Built as an Episcopal all-girl school, the Columbia Female Institute, had a run of nearly 100 years before the Great Depression put the nail in its coffin in 1932. Left without a function, the building would serve several purposes over its remaining years, including housing WPA workers, providing classrooms and offices for a local business college, and as a nursery school. The old Institute was even the location of the Maury County Library for a short period.

In 1944, the City of Columbia purchased the property from the Episcopal Diocese for $35,000. At the time of the fire, the main building of the old campus was being used as storage by the county school system. During the March night of Friday the 13th, 1959 about 7pm, the fire was reported. According to reports, the blaze quickly consumed the main building and the attached chapel.

Construction of the Columbia Female Institute began in 1835 and the first class was admitted under the administration of Rev. Franklin Gillette Smith in 1837. An advertising pamphlet released in 1837 reads:

The building was designed and constructed by Messrs. Drummond & Lutterloh, Architects. [Maury County’s “Master Builder” Nathan Vaught actually had to be called in to finish construction of the building.]

The general effect of the exterior is imposing, from its magnitude and its just proportions.
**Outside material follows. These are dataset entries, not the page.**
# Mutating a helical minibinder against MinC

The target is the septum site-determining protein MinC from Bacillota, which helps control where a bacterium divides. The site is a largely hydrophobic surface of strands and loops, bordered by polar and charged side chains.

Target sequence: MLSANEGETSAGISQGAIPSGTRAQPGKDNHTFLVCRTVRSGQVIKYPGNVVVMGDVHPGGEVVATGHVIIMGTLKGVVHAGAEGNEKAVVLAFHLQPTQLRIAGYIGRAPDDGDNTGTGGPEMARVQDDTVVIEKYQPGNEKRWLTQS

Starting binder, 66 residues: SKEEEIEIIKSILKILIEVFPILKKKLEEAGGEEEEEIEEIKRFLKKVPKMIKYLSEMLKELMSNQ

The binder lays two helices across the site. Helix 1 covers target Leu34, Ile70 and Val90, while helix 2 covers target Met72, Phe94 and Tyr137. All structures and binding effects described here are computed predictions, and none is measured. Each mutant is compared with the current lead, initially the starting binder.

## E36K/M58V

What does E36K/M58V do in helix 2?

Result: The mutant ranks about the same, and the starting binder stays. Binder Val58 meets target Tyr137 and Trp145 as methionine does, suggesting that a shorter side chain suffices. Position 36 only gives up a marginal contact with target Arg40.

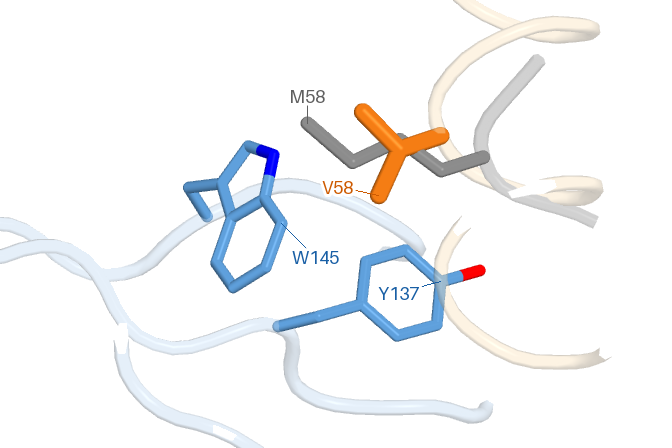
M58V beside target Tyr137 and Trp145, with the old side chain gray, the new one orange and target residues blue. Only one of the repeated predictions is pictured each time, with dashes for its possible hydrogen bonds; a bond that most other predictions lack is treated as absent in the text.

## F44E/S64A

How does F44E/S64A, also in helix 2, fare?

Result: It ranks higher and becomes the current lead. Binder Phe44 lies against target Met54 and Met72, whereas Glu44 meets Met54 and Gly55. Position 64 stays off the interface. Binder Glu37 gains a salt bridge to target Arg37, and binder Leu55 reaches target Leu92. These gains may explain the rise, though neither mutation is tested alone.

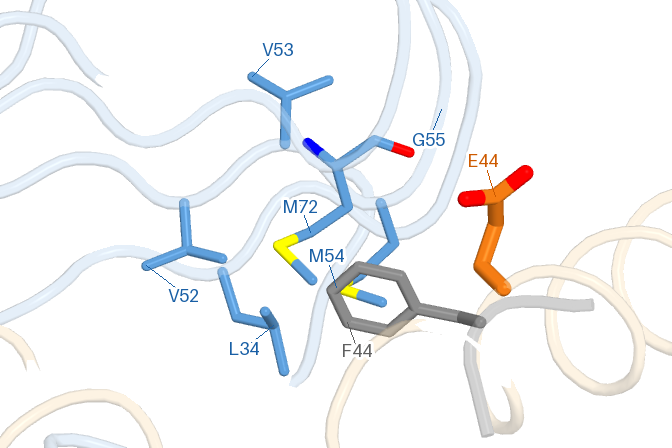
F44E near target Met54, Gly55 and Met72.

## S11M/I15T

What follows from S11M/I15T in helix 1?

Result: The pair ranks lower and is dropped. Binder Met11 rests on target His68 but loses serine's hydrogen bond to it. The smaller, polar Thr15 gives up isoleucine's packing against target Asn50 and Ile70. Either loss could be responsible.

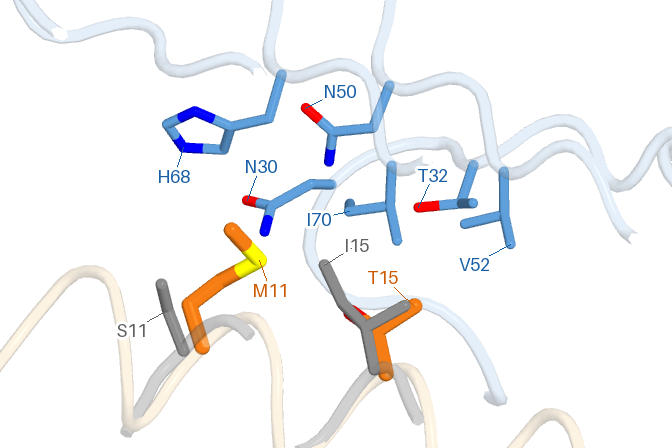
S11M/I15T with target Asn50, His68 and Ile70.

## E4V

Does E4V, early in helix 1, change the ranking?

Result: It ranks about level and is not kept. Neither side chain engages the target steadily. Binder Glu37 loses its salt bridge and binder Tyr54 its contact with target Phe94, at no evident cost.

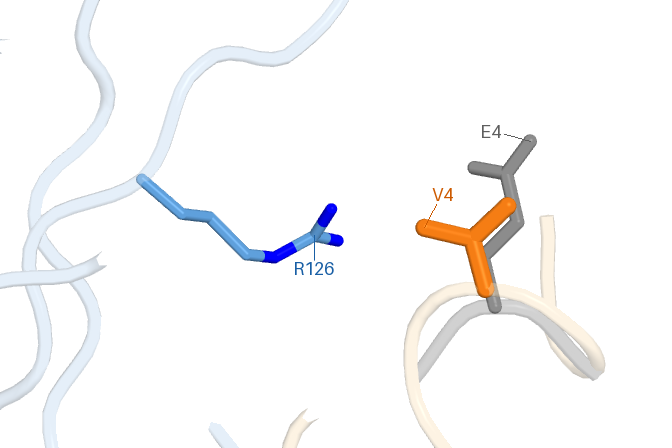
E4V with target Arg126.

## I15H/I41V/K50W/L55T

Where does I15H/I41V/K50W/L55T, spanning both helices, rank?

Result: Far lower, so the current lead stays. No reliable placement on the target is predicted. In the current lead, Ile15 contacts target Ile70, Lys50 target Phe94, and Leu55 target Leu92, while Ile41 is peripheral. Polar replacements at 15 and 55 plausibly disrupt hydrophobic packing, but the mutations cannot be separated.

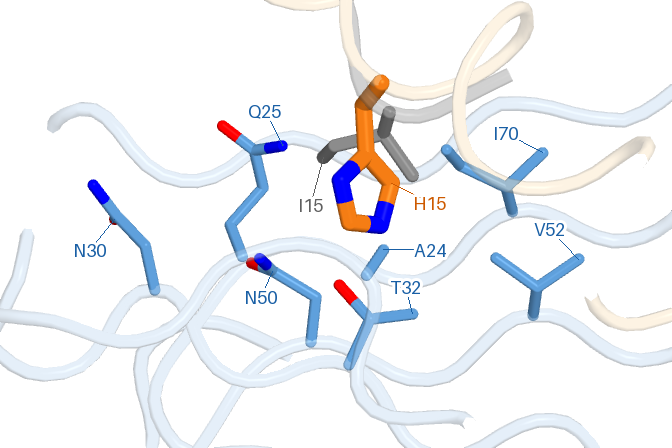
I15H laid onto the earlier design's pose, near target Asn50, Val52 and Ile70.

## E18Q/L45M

The selection and execution of the decorative parts of the façade exhibit the classical taste of the architects and their judicious adherence to the established principles of Gothic architecture. The front of the building—the exposure of which is towards the north—is one hundred and twenty feet long, including the Octagonal Towers at the corners, eleven feet in diameter, which rise one story above the building and terminate in turrets. The corners on the back side are finished with Martello towers, five feet in diameter, which rise above the parapet walls and are also turreted. The whole effect of the building is improved by its fine basement story (not shown at all in our engraving) which is separated from the first story by an elegant band of hewn stone, the material employed also in the flights of steps leading up into the porticos. The width of the porticos is twenty-one feet, and their projection from the front wall, fifteen feet—the front and side openings being pointed arches, and the massive piers with buttresses in front and on one side, terminating in elegant lanterns. The walls of the porticos and the whole of the façade are turreted…

The interior was also described in the pamphlet. In the basement were the dining hall and offices for the domestics (more than likely, slaves). On the first floor were the accommodations for the teachers and tutoresses and the “Boarder’s Parlour.” Also on this floor were the rooms of the Music and Pestalozzian Departments.

On the second floor, with its fourteen-foot ceilings, was the large “Hall of Study.” The library and the Rector’s desk were also on the second story. Again, from the advertising pamphlet, “One of the chambers on the second floor, separated by a passage and entirely secluded from those resorted to by the school, is set apart as the sick-room. This apartment is airy, with a delightful prospect of the country, and is of easy access to the Matron and other ladies of the Institute.”

The third floor was set aside exclusively for dormitories. Boarders were guaranteed a bed to themselves, unless their sister attended the school. In that case, the siblings had to double-up. A tutoress shared each chamber with the students to provide supervision and to “attend to any case of indisposition.”

The campus of the Institute comprised of just over four acres. After the 1959 fire, this land was sold by the City of Columbia for $100,000 despite the efforts of local groups wishing to convert the old Institute grounds to a city park.

Today, Columbia Plaza shopping center and the U.S. Post Office stand on the grounds of the Columbia Female Institute.